In fact, I can’t think of a better actual protest than by way of handing out copies of this book at the next AntiFa vs AltRight free-speech street fight (maybe the Kochs would sponsor?)…or perhaps just lodging Barzun-flambe at their heads from the sidelines. How French that would be. After all, our children are one step away from book burnings (already banning), we might as well get them started. Plus, Voltaire used to hang out at his own book-burnings so this would be a great way to learn about The Enlightenment by re-enacting its destruction, non?

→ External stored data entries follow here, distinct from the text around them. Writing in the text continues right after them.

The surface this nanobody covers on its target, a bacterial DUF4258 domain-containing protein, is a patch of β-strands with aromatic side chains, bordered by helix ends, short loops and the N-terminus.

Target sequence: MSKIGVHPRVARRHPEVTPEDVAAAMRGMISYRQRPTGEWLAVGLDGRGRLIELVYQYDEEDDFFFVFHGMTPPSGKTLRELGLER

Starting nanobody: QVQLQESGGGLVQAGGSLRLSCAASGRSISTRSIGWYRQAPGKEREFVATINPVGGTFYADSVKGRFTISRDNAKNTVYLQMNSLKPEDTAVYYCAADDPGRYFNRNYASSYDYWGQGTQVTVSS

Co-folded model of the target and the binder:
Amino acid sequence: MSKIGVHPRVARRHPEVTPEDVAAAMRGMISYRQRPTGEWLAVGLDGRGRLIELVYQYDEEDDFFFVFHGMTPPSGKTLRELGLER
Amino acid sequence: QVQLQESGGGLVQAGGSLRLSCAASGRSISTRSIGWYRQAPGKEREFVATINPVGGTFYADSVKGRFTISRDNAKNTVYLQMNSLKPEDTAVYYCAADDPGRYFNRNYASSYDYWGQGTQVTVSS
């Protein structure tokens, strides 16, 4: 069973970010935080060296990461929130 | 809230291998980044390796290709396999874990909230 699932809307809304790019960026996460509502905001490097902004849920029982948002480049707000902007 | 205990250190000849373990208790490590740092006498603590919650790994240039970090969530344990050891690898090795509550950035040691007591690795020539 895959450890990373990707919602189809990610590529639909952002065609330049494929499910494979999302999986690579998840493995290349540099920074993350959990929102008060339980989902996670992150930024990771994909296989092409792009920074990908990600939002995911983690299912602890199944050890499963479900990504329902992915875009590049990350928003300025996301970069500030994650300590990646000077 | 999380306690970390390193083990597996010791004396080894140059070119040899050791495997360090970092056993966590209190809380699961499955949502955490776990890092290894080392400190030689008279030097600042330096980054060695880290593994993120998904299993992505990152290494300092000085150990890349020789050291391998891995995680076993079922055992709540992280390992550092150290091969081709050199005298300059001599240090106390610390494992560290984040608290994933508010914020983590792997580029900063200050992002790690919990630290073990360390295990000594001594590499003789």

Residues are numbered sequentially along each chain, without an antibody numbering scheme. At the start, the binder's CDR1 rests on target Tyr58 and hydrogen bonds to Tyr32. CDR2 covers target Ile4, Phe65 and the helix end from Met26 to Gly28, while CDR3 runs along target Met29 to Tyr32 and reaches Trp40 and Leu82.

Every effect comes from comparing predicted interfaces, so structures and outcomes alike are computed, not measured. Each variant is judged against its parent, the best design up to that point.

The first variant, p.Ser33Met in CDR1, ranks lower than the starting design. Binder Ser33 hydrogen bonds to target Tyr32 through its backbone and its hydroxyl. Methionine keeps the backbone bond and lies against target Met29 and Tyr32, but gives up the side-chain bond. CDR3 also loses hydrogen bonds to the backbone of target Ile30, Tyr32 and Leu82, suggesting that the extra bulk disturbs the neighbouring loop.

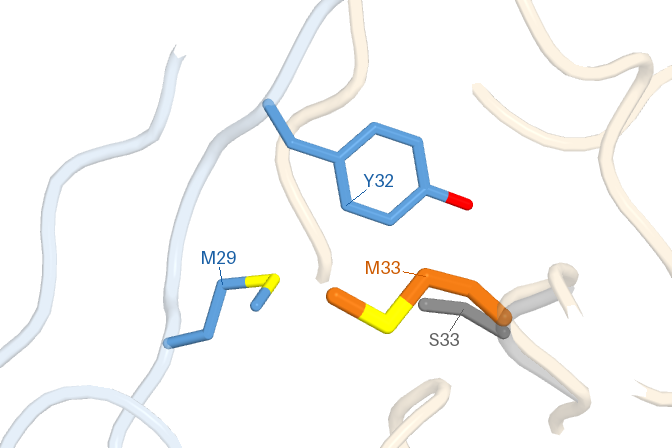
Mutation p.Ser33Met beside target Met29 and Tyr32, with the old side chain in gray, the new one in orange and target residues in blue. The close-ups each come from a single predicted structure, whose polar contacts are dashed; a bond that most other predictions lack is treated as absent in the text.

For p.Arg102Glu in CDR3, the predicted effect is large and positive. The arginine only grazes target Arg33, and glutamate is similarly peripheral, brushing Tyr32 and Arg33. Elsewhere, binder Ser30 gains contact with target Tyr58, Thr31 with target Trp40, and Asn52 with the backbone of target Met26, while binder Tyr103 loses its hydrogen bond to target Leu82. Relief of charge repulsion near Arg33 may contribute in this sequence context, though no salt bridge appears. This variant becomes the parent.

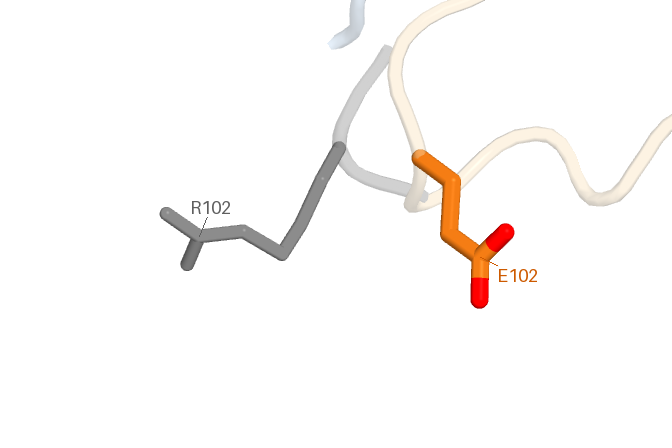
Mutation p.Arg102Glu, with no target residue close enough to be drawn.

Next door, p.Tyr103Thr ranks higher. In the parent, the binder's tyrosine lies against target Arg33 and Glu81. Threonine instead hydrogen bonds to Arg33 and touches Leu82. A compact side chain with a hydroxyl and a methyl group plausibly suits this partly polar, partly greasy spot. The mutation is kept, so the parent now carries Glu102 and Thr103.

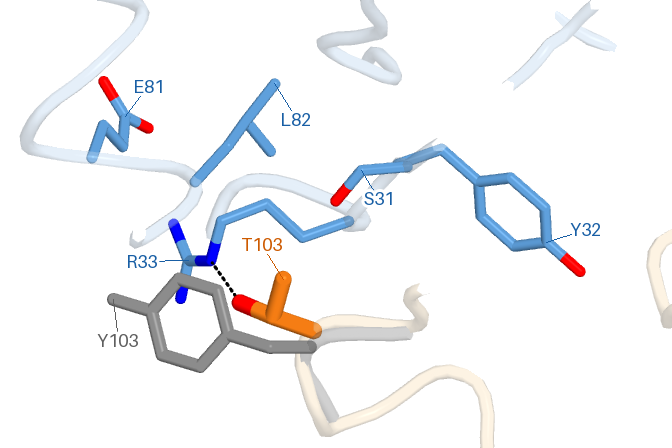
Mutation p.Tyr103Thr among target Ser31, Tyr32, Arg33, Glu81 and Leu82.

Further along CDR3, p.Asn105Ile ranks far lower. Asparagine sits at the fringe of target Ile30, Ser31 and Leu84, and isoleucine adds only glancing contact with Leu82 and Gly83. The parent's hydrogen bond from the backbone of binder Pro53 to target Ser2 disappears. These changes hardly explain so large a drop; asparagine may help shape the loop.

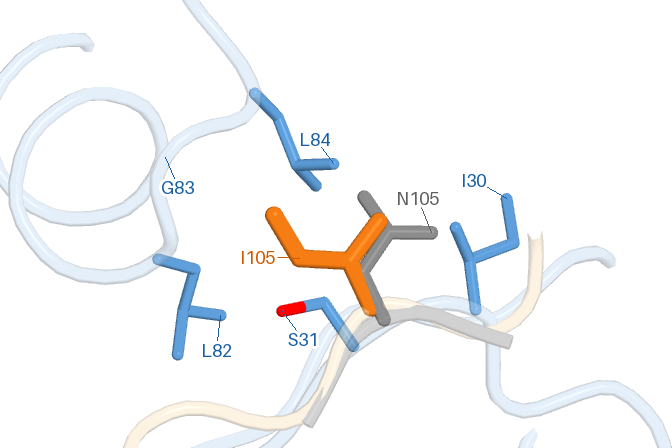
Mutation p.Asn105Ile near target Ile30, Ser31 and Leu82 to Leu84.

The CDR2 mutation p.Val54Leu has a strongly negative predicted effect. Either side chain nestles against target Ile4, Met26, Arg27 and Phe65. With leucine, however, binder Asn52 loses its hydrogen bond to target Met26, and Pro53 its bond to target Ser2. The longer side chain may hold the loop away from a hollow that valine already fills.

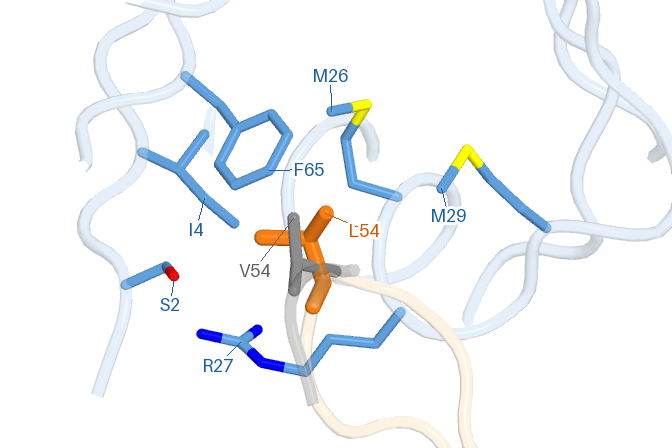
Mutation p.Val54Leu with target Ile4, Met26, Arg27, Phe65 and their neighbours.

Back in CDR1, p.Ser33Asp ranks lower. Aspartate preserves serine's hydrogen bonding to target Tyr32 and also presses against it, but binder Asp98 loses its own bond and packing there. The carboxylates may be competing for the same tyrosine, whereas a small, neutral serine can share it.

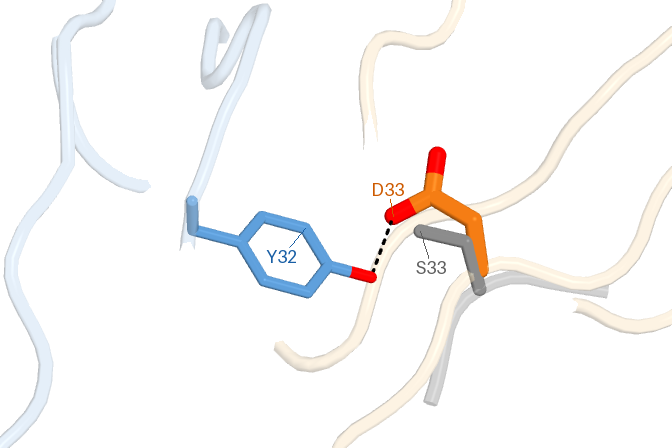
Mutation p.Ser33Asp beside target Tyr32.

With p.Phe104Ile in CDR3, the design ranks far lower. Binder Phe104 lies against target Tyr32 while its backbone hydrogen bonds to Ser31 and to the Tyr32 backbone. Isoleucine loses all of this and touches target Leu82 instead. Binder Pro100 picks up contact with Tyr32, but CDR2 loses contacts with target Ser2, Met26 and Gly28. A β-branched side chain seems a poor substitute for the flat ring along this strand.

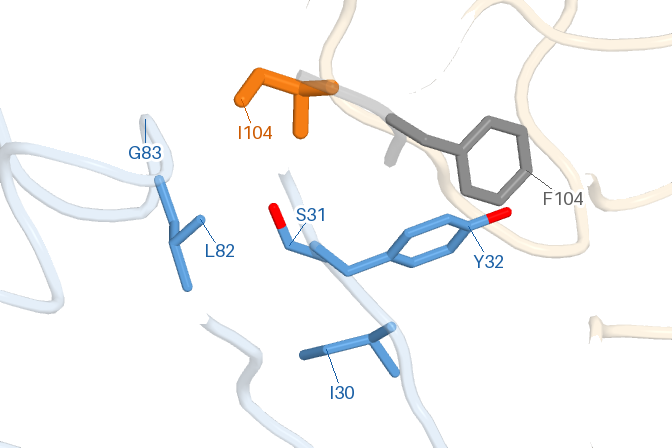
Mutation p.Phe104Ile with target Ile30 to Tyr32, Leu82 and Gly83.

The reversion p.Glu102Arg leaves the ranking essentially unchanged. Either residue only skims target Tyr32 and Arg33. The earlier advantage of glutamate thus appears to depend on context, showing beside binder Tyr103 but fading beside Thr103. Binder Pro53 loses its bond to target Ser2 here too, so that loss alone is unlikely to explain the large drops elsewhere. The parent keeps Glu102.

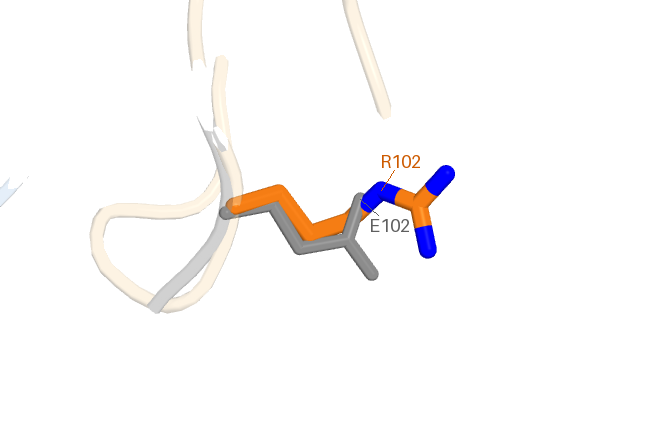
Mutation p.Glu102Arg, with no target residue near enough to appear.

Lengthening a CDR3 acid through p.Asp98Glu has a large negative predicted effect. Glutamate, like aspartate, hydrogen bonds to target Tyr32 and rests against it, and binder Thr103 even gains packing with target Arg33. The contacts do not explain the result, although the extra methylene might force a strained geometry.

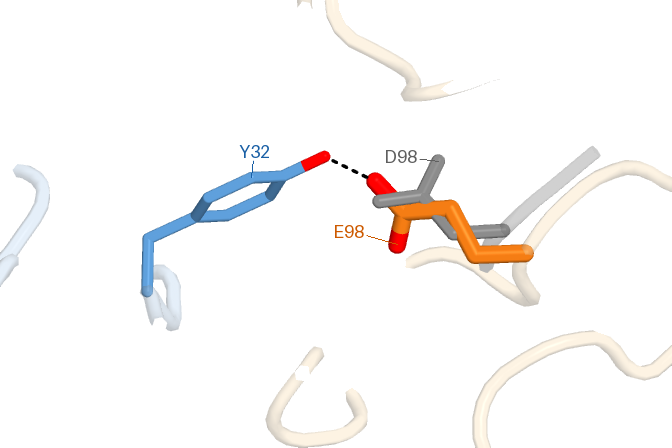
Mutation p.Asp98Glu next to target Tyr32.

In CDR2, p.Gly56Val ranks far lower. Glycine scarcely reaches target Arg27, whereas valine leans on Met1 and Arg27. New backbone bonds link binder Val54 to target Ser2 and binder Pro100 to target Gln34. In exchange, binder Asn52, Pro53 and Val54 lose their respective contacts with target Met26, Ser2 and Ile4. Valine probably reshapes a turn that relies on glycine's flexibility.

The biggest problem that our students have today is that they’ve been denied the opportunity for exposure to History qua History. Instead, they’re being taught pseudo-historical political revisionism flavored by a healthy dose of Karl (not Lagerfeld). Facts and actual history—out the bloody window. Instead, history is taught through the “Kritische Theorie” lens of skin, gender, race, ethnicity and any other form of collectivist sophistry our new intellectual elite can muster. All the result of a no-longer-liberal “Liberal” elite controlling our educational establishments not to mention our media and politicians. (with old-school Conservatives and Liberals asleep…or drugged on opioids…at the wheel)
So our schools have broken-up with Barzun (it’s you, not me) and replaced him with the likes of Andrea Dworkin, Shannon Portillo and Johnny Eric Williams. Of course, they’re not quite as bright as their various Godfathers, from Du Bois to Herbert Marcuse. But then asking someone to think in more than 144 characters is a little unfair (and Racist!).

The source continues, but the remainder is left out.